In April 2024, Thompson was the subject of scrutiny after doubts were raised in the media about his claims of having served with the Australian Army. After he attended Townsville's Anzac Day dawn service without any medals, Thompson admitted he did not have any medals of his own. This is despite Thompson claiming he served for five years as a reservist in Australia, with the 109th Signals Squadron before serving with the Special Air Service Regiment's 152 Signal Squadron, finishing his service with the 105th Signals Squadron. (It should be noted the City of Townsville is considered a 'garrison city', home to large army and air force presences.)

When asked what his service number was, Thompson said he could not recall what it was because the only record of it was in a book where it had been noted down in handwriting in the mid-1990s. Thompson said he had asked unrelated federal MP Phillip Thompson for help in trying to locate his service number, but Phillip Thompson said he had not yet received any such request.
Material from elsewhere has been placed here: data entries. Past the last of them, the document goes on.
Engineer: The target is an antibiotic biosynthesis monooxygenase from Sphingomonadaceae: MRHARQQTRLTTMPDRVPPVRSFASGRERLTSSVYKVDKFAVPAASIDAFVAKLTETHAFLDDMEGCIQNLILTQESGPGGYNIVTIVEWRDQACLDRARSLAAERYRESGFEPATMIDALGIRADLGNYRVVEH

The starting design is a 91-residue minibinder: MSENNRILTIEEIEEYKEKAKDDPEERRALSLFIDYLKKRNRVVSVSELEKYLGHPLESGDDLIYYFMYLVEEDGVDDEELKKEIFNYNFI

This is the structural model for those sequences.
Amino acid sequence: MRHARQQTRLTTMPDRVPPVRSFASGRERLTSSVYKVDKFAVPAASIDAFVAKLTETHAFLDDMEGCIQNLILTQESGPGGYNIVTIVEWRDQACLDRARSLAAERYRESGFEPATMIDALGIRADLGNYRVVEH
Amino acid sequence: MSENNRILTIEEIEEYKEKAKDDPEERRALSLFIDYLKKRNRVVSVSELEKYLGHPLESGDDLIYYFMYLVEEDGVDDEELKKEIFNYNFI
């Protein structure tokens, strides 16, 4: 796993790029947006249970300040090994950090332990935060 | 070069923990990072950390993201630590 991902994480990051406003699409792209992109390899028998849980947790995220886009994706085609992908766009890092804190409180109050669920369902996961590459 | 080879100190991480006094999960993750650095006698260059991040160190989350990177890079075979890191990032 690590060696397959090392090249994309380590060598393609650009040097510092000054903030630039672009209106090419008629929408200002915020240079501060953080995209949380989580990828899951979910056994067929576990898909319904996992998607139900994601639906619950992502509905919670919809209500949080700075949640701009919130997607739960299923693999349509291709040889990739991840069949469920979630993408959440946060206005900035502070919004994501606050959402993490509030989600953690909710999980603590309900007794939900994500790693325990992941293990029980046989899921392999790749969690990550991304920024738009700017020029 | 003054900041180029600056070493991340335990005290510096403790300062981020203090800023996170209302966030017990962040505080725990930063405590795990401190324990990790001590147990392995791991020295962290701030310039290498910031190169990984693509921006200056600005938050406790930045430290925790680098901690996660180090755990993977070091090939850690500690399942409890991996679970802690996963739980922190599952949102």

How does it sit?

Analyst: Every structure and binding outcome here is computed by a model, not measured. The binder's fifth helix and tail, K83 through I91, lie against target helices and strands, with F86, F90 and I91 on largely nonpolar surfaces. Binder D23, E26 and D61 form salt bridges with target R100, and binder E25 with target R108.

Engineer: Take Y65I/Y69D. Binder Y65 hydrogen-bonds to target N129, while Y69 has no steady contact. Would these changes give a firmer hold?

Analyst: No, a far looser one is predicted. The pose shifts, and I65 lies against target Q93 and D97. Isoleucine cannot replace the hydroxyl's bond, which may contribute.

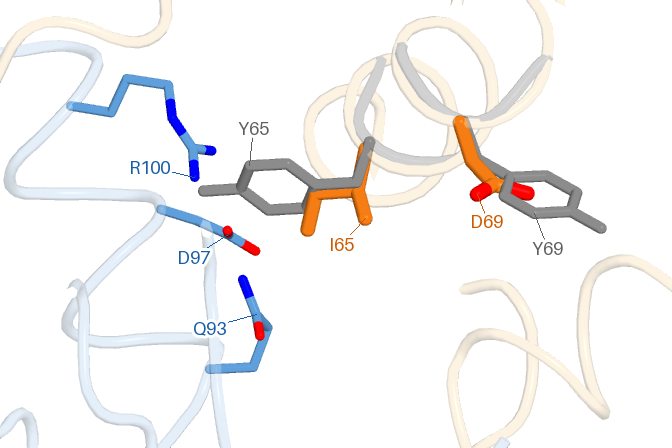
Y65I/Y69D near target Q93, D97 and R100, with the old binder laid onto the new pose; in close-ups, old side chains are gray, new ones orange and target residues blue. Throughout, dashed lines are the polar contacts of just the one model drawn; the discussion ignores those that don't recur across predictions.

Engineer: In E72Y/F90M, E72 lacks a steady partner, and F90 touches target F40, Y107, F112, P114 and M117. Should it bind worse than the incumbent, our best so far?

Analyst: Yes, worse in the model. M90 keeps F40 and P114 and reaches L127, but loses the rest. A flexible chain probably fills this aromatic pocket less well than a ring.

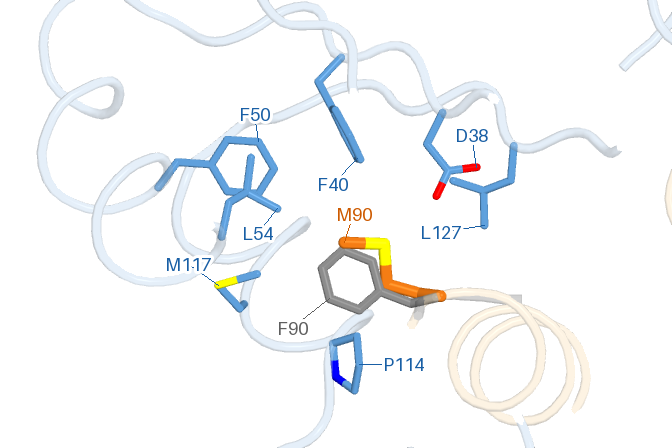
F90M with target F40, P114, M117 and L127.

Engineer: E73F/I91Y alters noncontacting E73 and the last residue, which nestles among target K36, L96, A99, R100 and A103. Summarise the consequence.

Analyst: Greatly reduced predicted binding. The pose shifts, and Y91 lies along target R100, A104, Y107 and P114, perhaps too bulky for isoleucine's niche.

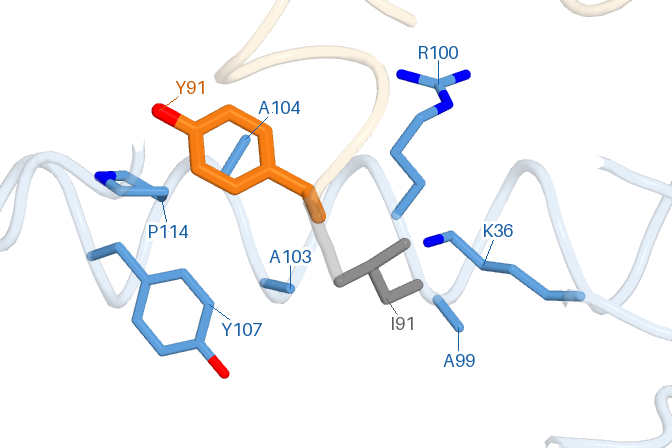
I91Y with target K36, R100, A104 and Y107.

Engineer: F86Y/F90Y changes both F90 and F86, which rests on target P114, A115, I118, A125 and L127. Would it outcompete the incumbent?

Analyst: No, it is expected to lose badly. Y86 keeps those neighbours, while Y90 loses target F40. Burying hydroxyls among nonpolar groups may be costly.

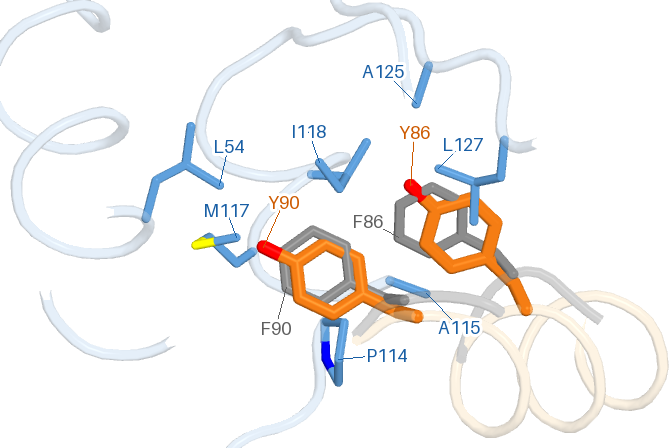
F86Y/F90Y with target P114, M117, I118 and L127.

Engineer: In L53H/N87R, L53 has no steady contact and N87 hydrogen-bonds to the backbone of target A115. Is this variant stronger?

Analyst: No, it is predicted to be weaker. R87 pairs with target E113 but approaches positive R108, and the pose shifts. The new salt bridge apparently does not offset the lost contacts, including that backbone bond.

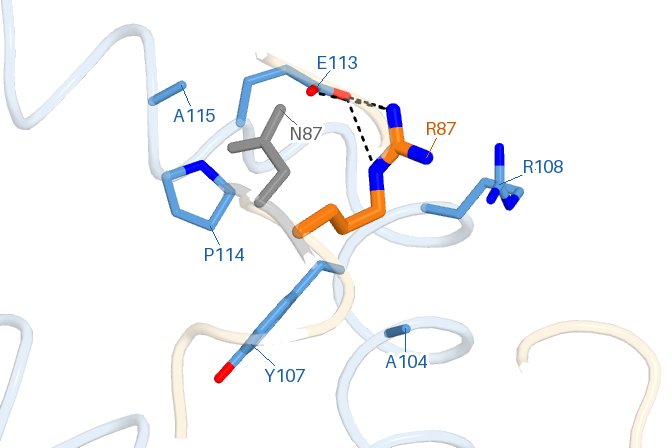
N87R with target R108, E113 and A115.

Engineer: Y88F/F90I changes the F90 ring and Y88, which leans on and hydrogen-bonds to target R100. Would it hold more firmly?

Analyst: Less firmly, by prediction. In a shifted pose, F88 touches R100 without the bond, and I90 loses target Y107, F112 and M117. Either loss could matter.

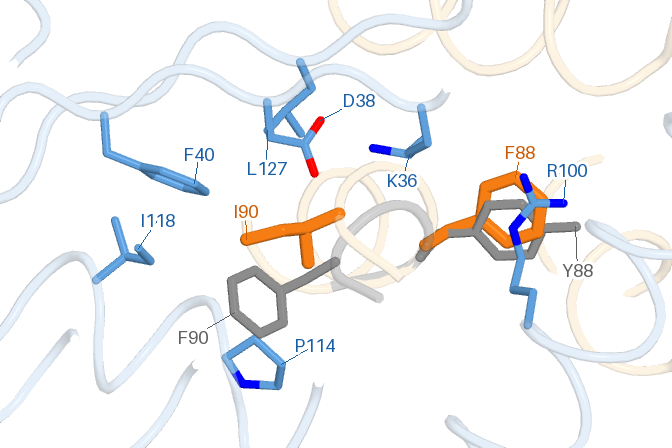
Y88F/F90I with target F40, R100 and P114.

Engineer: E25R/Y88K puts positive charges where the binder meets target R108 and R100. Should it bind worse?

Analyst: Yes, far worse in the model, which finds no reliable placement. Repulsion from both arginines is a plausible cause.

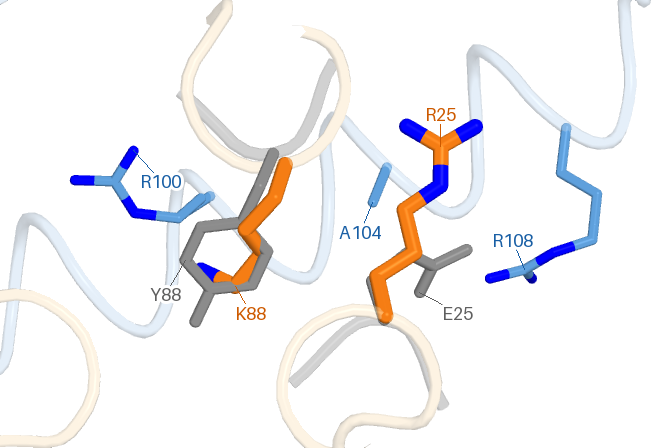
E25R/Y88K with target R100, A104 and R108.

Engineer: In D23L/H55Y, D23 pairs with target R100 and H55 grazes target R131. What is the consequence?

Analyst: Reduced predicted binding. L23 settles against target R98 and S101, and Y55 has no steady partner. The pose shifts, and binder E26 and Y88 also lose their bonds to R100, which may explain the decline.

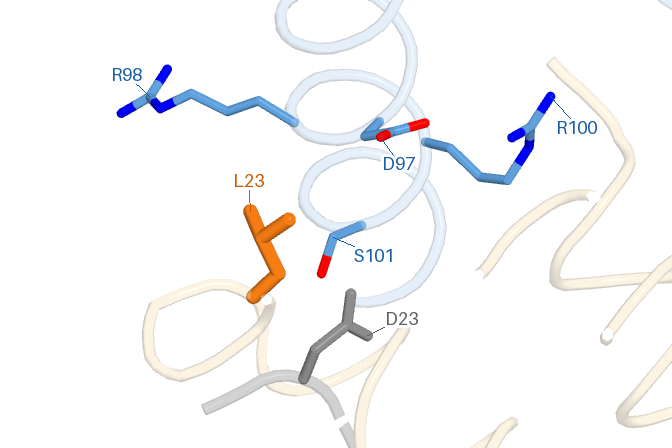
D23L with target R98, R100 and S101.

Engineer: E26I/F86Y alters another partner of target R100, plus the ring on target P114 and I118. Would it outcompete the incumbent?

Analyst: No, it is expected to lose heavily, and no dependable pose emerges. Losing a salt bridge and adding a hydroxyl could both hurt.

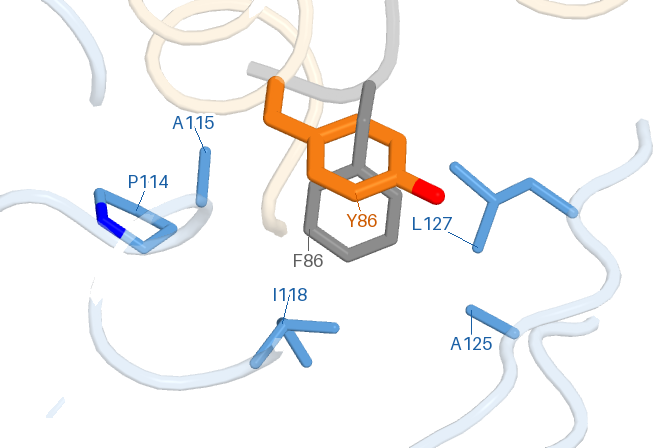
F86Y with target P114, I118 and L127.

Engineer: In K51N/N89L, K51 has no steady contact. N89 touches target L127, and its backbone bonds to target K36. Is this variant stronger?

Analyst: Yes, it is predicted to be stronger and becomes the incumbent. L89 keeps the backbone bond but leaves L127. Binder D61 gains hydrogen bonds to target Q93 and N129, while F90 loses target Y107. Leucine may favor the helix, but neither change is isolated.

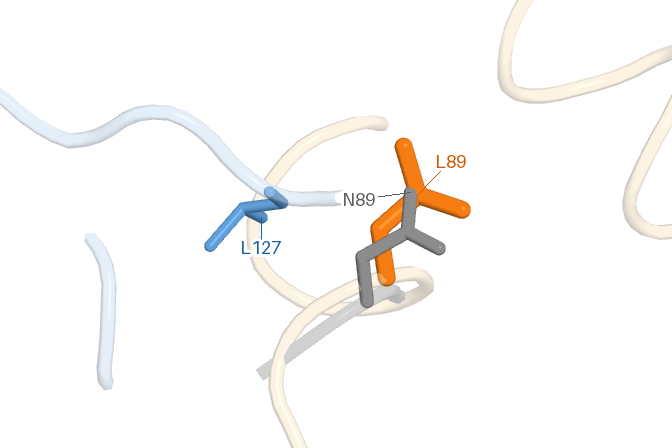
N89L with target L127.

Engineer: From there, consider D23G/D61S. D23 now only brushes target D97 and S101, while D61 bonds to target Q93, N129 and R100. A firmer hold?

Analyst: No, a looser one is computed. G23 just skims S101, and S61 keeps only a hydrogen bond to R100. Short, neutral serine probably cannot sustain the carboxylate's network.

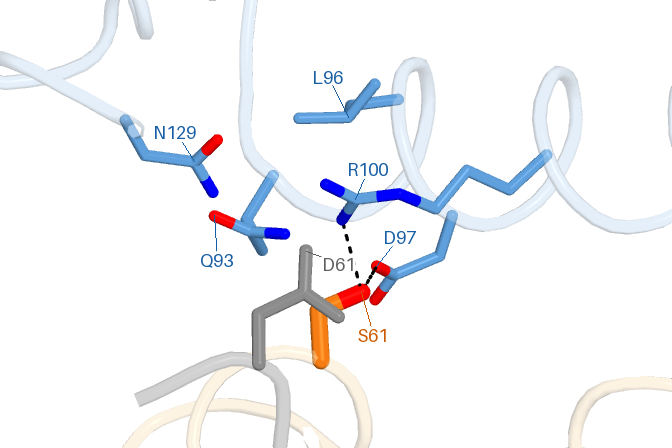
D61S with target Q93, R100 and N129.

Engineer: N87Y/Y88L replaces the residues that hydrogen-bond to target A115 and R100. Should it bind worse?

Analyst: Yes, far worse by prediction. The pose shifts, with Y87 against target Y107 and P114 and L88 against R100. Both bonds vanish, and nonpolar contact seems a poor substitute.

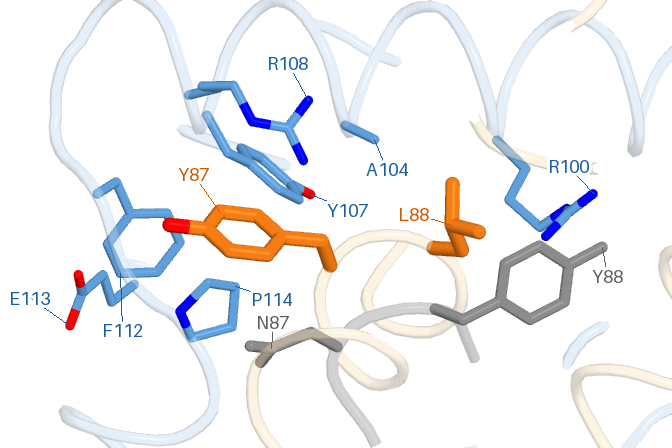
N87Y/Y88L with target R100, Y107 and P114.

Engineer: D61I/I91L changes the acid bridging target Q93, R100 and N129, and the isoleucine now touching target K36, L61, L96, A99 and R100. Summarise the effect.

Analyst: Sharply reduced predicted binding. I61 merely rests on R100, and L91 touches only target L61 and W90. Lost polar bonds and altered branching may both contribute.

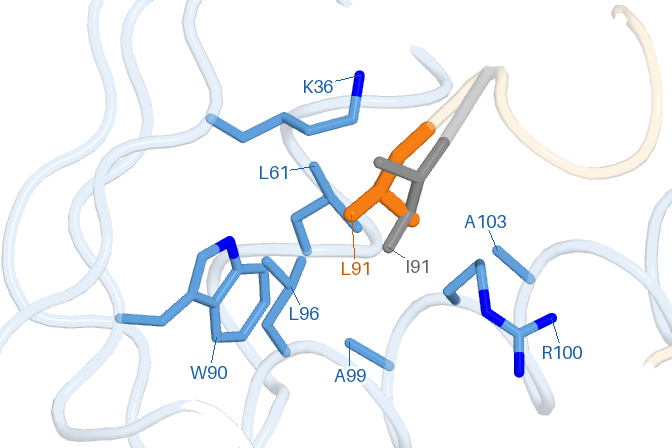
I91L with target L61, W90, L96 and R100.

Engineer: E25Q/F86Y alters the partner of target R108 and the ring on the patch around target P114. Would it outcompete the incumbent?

When asked by the Townsville Bulletin to provide evidence of the request having been submitted, Thompson said he would not be making any further comments about the issue. The Bulletin also claimed Thompson has since blocked some newspaper staff and local community leaders from his official mayoral social media channels.

In the interview with A Current Affair in May 2024, Thompson said he enlisted in the army in 1991 and served less than three years as a reservist, largely in the Catering Corps.

The matter of his service history has been referred to the State's Crime and Corruption Commission. Separately the Queensland State Department of Local Government asked the State Office of the Independent Assessor to investigate the councillor's conduct.

===Tertiary qualifications statement===

Following election as mayor, during the A Current Affair television interview, Thompson admitted information on his LinkedIn profile was incorrect; that he did not have bachelor degrees in science and commerce from Griffith and Curtin universities.

==Personal life==

Born in Western Australia, where his father served with the Australian Army, Thompson commenced schooling in Townsville in 1978, completing in 1988 at Kirwan State High School.

Thompson had been previously known as Troy Joseph Birnbrauer, after he married a German woman in 1996 and took her surname "as she was last in her [family] line".